Canada orders Cuban envoy back home

 BY JUAN O. TAMAYO

 An angry Canadian government ordered a Cuban diplomat, forcibly deported from
 Washington on spying charges, to leave Canada by Monday evening and end his
 ``publicity seeking attempt to remain in Ottawa.

 Jose Imperatori, 46, a former vice consul in Washington linked to the spy case of
 U.S. immigration official Mariano Faget in Miami, was expected to take a Cubana
 de Aviacion flight to Havana, where the government was preparing a hero's
 welcome.

 Early this morning, however, Imperatori remained at the Cuban Embassy in
 Ottawa.

 ``The gentleman only has a transit visa which expires this evening and we expect
 he and the Cuban government to live up to the responsibilities of that visa,
 Canadian Foreign Minister Lloyd Axworthy said Monday.

 Axworthy added that Canada had simply ``facilitated Imperatori's expulsion from
 the United States on Saturday, and that he would not accept Cuba's request for a
 one-week extension of his Canadian visa.

 Imperatori's attempt to stay in Canada added yet another chapter to a saga that
 has seen him defy a U.S. expulsion order, surrender his immunity, dare the FBI
 to arrest him and spark a U.S.-Cuba diplomatic clash.

 The State Department ordered Imperatori to leave the United States by 1:30 p.m.
 Saturday after the FBI identified him as one of two alleged Cuban intelligence
 agents who met with accused spy Faget in Miami last year.

 But Imperatori surrendered his diplomatic immunity and stayed in his suburban
 Washington apartment until FBI agents took him into custody Saturday evening,
 put him aboard an FBI plane and deported him to Montreal.

 Canada was chosen because the Cuban Interests Section in Washington, in
 effect Havana's embassy, opposed flying him to Miami, which has direct flights to
 Havana, out of security concerns, U.S. officials said.

 EXPULSION COORDINATED

 ``This expulsion from the United States via Canada . . . was closely coordinated
 by U.S., Canadian and Cuban officials in Washington in advance, State
 Department spokesman James Rubin said.

 Canadian and U.S. officials said Monday that Canada agreed to issue Imperatori
 a 48-hour transit visa only after Cuba promised that he would take the next
 commercial flight to Havana.

 He had been booked aboard a Cubana flight from Montreal to Havana Sunday, but
 instead turned up at the Cuban Embassy in Ottawa, a two-hour drive from
 Montreal, as Cuban officials announced he would seek a visa extension so he
 could defend himself from the U.S. allegations of spying.

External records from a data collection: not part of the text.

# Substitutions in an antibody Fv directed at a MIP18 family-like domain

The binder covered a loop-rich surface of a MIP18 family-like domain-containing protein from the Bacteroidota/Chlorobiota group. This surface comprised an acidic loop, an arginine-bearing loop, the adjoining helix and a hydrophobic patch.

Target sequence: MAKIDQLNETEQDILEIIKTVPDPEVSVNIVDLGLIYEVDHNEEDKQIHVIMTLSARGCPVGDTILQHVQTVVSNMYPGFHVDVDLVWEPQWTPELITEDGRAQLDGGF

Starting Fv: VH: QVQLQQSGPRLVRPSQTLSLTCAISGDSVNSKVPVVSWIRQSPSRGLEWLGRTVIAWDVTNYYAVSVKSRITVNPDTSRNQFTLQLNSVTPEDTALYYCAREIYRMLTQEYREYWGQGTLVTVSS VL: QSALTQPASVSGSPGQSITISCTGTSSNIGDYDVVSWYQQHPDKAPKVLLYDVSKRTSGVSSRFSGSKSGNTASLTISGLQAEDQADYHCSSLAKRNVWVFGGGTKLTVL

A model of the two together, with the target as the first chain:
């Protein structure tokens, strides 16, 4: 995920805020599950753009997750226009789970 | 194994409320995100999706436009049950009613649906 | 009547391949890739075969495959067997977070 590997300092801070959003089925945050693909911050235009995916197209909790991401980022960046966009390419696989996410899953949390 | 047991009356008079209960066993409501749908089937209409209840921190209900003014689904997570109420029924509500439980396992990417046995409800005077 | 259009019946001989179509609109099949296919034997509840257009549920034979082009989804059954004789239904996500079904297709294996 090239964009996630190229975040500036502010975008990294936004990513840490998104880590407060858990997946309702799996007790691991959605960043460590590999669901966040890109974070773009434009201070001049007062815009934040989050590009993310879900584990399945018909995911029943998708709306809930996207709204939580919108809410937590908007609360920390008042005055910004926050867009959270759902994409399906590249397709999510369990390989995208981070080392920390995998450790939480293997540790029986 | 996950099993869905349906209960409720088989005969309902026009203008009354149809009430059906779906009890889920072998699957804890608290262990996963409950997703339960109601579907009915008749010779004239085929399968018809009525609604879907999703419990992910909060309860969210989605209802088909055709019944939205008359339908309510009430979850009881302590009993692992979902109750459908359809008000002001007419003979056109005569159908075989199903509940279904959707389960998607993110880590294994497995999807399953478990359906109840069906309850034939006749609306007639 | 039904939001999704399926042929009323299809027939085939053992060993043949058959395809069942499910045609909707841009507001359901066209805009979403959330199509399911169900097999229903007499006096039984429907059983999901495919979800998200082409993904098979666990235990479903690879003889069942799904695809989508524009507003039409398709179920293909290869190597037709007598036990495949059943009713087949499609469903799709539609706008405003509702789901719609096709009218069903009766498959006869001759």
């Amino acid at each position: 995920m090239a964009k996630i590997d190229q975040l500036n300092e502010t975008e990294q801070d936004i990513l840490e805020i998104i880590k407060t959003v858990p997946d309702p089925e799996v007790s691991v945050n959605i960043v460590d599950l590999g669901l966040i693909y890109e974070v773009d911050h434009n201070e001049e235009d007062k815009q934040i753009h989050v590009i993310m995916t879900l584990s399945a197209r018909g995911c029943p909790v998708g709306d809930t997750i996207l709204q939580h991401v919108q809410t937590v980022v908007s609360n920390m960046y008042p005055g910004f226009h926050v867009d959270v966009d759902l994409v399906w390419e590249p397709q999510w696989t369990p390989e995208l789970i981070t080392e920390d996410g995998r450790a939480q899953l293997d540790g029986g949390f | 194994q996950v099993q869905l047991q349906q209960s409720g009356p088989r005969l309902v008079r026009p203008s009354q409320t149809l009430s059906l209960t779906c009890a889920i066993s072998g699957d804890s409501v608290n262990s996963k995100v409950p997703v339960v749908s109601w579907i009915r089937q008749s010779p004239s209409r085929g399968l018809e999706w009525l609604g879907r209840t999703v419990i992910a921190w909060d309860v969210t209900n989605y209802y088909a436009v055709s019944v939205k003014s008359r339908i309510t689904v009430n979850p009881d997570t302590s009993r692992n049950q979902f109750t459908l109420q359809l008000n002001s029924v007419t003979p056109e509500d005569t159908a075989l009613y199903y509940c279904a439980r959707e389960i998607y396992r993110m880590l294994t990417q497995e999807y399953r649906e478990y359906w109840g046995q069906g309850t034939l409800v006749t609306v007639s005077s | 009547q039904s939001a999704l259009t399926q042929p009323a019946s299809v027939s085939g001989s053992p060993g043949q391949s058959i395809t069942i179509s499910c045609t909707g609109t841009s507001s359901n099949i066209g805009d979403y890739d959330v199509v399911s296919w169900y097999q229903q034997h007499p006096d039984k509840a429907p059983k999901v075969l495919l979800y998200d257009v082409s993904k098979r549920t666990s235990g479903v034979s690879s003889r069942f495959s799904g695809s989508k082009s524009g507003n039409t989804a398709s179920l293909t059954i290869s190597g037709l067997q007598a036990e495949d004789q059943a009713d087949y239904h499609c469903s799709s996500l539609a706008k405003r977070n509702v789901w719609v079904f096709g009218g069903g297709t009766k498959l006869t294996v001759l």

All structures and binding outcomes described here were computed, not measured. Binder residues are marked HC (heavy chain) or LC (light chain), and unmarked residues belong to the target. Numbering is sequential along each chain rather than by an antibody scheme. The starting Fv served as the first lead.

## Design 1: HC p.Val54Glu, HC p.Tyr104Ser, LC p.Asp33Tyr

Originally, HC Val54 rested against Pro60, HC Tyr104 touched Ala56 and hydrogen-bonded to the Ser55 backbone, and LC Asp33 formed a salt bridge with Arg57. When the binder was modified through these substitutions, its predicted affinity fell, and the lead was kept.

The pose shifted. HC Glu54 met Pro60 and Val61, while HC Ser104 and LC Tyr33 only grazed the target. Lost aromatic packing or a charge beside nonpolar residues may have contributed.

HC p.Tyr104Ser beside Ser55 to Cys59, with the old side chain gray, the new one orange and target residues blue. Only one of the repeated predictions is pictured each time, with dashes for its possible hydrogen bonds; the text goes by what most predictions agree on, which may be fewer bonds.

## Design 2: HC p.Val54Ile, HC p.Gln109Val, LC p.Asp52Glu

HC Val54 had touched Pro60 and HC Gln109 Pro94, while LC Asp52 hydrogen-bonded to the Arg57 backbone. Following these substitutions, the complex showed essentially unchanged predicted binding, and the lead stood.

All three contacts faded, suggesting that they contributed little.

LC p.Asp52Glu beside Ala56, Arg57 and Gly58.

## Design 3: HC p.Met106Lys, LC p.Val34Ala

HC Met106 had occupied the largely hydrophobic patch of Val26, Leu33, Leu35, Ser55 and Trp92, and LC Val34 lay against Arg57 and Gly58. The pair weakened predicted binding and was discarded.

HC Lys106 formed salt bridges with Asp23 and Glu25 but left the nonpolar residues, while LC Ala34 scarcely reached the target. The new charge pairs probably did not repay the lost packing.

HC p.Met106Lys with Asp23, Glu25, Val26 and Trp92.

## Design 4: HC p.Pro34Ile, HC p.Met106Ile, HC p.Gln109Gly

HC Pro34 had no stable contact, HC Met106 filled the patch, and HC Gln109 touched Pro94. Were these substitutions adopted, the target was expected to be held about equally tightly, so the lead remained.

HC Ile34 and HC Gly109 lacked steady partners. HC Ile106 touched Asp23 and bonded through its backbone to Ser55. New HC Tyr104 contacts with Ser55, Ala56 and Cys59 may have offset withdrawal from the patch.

 Canadian diplomats Monday joined the ranks of those stunned by Cuba's actions,
 with one saying that the extension request was ``a very improper attempt by the
 Cubans to abuse our side for publicity-seeking purposes.

 ``Cheeky of them, said the diplomat, ``to try to put us in the middle of this mess.

 The Canadian ambassador in Havana, Keith Christie, also told Cuban authorities
 Monday that Imperatori should ``comply with Canadian laws and leave for Cuba,
 Foreign Ministry spokesman Michael O'Shaugnessy said.

 Calls to the Cuban Embassy in Ottawa went unanswered Monday, but a Cuban
 government statement Sunday charged that Washington ``had turned Canada into
 a victim of its errors, and vowed Imperatori would remain in Canada ``as an
 accusing finger against the evil done to him.

 U.S. ANNOYED

 State Department spokesman Rubin meanwhile made it clear that U.S. officials
 remained annoyed by Imperatori's refusal to leave U.S. territory after he was
 declared persona non grata Feb. 19.

 ``Under international practice, when a diplomat is declared persona non grata, his
 government must remove him, Rubin said. ``PNG does not mean `Please Now
 Go.' . . . It means `Go.' ''

 As for Imperatori's offer to return later to the United States so that he can defend
 himself and Faget from the spying charges, Rubin said that remained to be
 decided.

 The Cuban-born Faget, 54, a senior official at the Immigration and Naturalization
 Service in Miami, was arrested Feb. 17 and charged with passing secret
 information to Cuban-American businessman Pedro Font.

 The FBI did not file spying charges against Imperatori after he surrendered his
 immunity Saturday, Rubin added, ``because preparing a prosecutorial case is not
 something that can be done in seven days.

 As for the future, he added, ``when and if a time comes where law enforcement
 officials believe it appropriate for him to be here . . . I am not going to rule out that
 possibility. But in the meantime, PNG means PNG.

 This report was supplemented by Herald wire services.